APAを申請する場合、多くは取引の相手方の所在地国の税務当局も巻き込む形で、海外における移転価格課税のリスクを排除します。APA取得の最大の効果は移転価格リスクの完全排除と言って良いでしょう。APAにつきましても、相手国の事情やそもそもAPA制度の有無も問題となります。
また、台湾とは租税条約がないため、相互協議を前提とした二国間APAは締結できないことになります。但し、台湾の税務当局と一国内APAを提出することは可能です。
(インド)
APA申請書提出前に事前相談が必要。締結後、毎年年次報告書の提出が必要。APAの対象期間は最長で5年。過去の年度にさかのぼって適用するロールバック規定はない。二国間APAと一国内APAのどちらの制度もある。
(マレーシア)
APA申請書提出前に事前相談が必要。締結後、毎年年次報告書の提出が必要。APAの対象期間は最低でも3年、最長で5年。過去の年度にさかのぼって適用するロールバック規定がある。
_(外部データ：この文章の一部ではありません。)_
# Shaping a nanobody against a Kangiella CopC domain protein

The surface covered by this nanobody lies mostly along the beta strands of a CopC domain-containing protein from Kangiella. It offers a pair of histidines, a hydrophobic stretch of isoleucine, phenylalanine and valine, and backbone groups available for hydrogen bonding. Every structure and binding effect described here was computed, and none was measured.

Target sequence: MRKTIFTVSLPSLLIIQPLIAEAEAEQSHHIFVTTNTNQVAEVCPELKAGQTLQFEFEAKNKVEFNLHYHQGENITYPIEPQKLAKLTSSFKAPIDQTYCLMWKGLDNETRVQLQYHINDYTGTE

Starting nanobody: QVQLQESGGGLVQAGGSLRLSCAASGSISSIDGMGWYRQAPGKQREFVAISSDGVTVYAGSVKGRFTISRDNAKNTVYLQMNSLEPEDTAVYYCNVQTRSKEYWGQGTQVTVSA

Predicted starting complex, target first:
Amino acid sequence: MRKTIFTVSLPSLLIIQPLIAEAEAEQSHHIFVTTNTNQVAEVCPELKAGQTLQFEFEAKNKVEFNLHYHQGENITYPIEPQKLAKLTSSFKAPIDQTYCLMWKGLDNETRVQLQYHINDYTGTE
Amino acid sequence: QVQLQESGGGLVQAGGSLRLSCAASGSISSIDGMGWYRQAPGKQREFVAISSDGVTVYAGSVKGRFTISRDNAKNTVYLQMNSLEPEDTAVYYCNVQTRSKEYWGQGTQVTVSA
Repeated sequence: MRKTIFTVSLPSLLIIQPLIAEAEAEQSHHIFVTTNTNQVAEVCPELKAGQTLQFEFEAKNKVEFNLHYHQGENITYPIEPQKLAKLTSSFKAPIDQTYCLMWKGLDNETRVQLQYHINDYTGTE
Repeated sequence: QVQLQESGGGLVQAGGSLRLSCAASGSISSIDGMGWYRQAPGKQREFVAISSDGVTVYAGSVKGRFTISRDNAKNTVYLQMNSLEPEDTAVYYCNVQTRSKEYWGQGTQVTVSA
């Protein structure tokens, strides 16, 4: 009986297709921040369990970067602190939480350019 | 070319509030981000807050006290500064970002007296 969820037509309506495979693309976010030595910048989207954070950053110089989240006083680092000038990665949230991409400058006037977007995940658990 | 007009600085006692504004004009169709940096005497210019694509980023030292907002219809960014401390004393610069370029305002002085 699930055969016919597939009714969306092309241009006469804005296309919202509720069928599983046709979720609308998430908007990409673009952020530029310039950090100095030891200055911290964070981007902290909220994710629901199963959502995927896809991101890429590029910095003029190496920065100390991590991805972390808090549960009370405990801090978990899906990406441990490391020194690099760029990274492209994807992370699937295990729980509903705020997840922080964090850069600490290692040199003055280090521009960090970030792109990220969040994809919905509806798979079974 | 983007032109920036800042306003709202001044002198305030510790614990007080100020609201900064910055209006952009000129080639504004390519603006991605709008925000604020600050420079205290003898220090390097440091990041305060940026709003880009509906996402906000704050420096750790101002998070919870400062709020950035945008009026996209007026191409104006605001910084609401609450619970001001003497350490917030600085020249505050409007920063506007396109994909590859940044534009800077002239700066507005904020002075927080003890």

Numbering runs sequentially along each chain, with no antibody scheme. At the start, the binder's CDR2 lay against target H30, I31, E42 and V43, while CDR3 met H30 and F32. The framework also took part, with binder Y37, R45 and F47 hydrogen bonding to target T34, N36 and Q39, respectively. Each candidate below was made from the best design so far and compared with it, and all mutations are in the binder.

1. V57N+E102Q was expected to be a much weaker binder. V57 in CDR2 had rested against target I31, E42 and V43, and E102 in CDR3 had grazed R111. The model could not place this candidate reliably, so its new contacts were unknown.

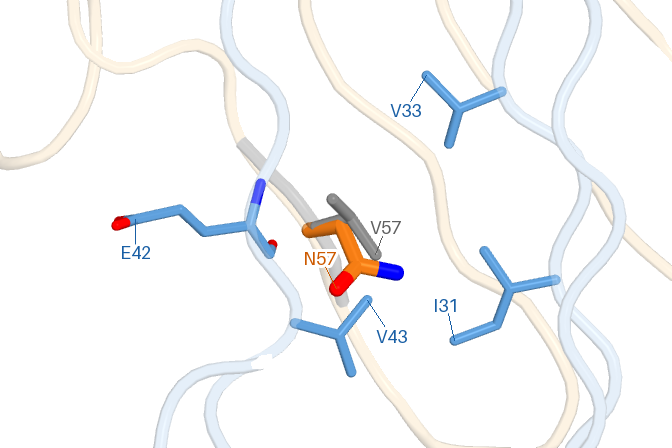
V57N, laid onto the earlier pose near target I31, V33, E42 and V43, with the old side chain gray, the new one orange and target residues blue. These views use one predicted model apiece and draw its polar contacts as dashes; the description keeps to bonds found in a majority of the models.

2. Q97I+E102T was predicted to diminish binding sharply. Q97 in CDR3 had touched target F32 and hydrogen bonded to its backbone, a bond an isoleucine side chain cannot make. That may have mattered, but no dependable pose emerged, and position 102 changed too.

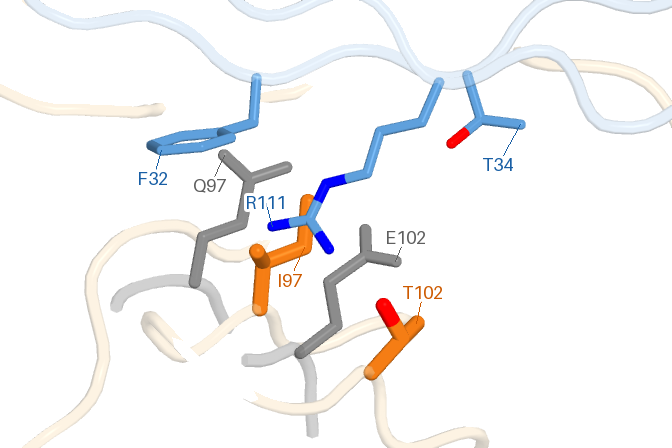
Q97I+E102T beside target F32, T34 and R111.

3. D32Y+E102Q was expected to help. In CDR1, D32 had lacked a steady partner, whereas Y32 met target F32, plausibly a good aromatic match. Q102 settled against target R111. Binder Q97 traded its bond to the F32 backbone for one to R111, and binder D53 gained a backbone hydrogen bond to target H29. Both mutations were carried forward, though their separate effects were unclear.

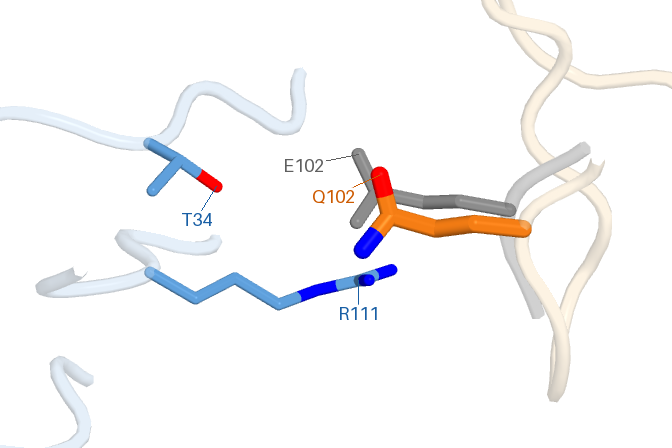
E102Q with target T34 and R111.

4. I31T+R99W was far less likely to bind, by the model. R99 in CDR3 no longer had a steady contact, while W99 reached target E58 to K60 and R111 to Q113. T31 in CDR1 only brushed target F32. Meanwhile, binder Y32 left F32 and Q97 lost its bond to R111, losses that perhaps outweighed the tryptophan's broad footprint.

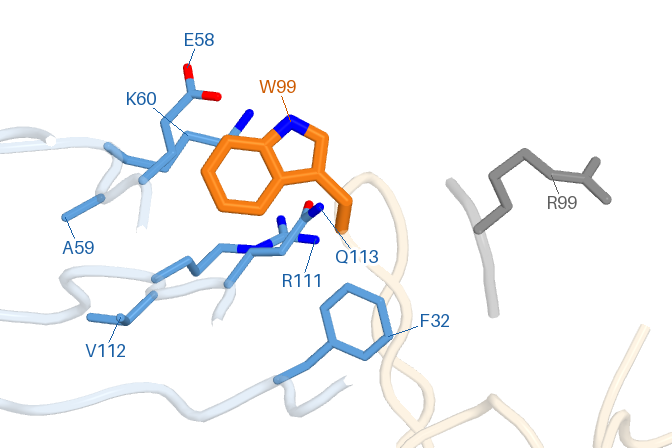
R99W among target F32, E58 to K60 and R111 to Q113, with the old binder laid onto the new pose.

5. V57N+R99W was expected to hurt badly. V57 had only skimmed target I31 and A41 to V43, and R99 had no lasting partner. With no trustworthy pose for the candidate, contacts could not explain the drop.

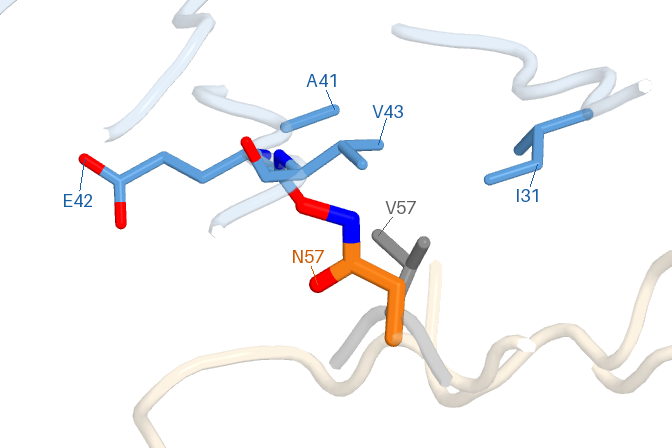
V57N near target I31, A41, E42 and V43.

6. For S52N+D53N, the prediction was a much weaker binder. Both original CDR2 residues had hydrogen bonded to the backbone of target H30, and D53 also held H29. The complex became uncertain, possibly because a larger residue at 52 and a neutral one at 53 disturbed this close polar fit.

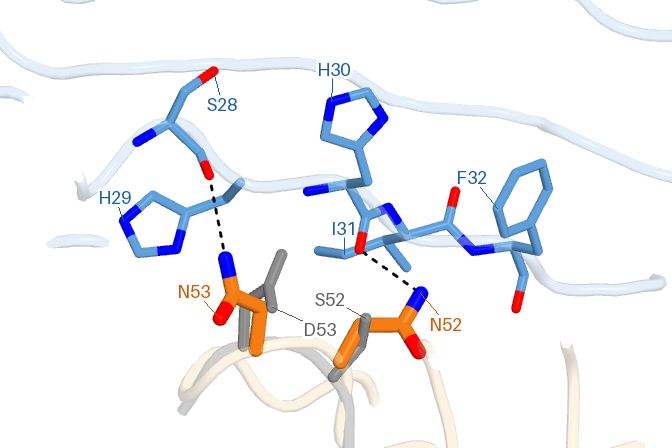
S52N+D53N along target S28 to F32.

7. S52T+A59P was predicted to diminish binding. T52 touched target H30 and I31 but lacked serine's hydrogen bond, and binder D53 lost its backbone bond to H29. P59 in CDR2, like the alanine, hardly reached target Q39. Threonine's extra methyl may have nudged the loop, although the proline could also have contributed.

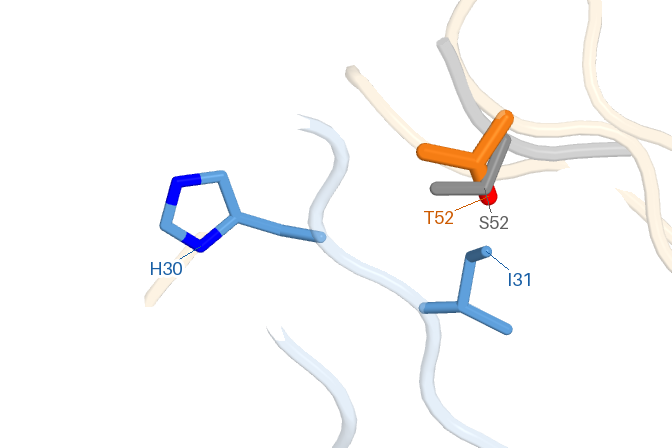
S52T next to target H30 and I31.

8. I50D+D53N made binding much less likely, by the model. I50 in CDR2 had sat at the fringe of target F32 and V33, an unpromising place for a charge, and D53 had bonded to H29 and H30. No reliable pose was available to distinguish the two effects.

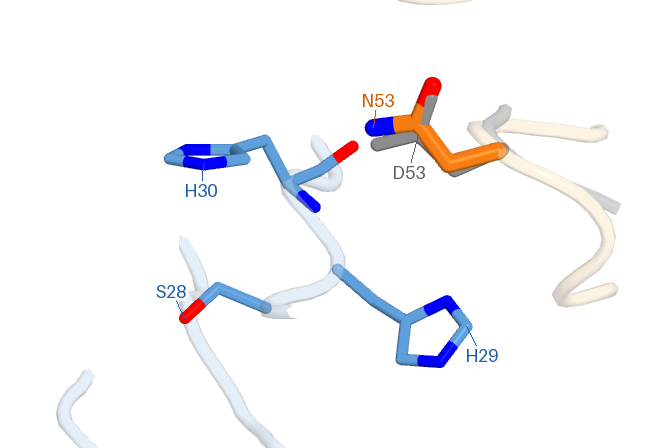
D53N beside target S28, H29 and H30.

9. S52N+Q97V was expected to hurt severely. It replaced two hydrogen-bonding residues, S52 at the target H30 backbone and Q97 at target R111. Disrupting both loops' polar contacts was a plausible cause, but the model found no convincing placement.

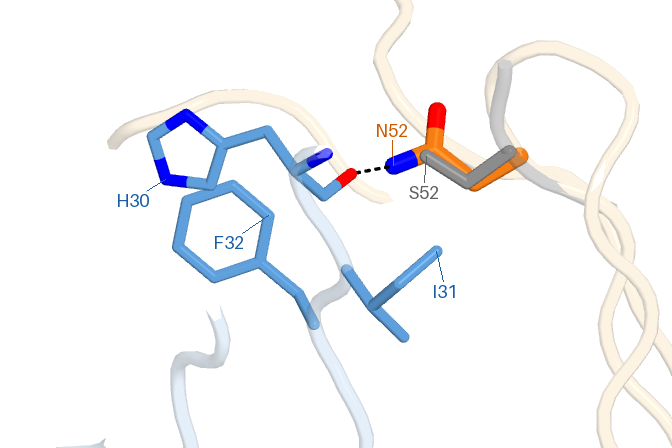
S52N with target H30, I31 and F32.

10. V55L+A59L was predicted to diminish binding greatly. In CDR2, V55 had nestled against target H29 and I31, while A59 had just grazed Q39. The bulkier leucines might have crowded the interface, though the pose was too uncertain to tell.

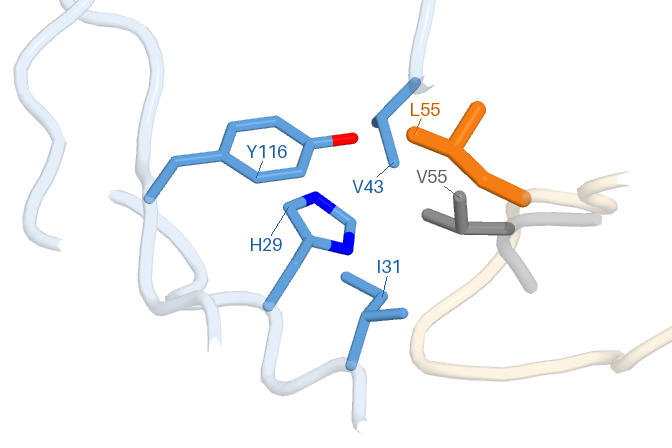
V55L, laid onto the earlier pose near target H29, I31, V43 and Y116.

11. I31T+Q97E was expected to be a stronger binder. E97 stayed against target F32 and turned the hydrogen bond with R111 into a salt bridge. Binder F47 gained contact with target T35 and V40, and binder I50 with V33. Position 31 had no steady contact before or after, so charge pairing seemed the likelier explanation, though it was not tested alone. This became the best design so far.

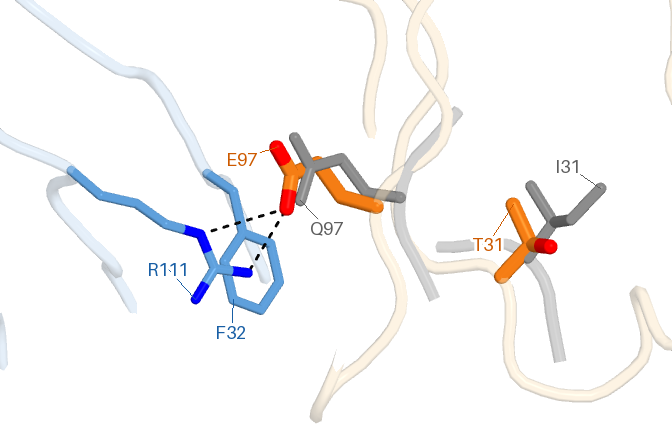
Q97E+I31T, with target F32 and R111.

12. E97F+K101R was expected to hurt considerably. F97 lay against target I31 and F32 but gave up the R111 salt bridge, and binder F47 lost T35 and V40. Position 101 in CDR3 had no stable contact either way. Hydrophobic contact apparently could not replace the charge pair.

- 申請された移転価格算定方法が過年度の課税における移転価格問題を解決する上で関連がある場合、かつ
- 過年度の課税を取り巻く特定の事実と状況が実質的に同様である場合
更新する場合は半年前に申請可能。
(タイ)
確認対象期間の初事業年度の最終日の半年前までに所定の事前相談申出書を税務当局へ提出。APAの確認対象期間は、3~5年の事業年度。原則としてロールバックの適用は認められていないが、相手国の関係で事実上のロールバック適用が考慮されることもある。なお、締結後年次報告書を提出要。
(香港)
一国内APAは例外的なケース。二国間または多国間が基本。対象年度は3~5年。ロールバックが認められるかは状況次第。APA締結後は年次報告書の提出が必要。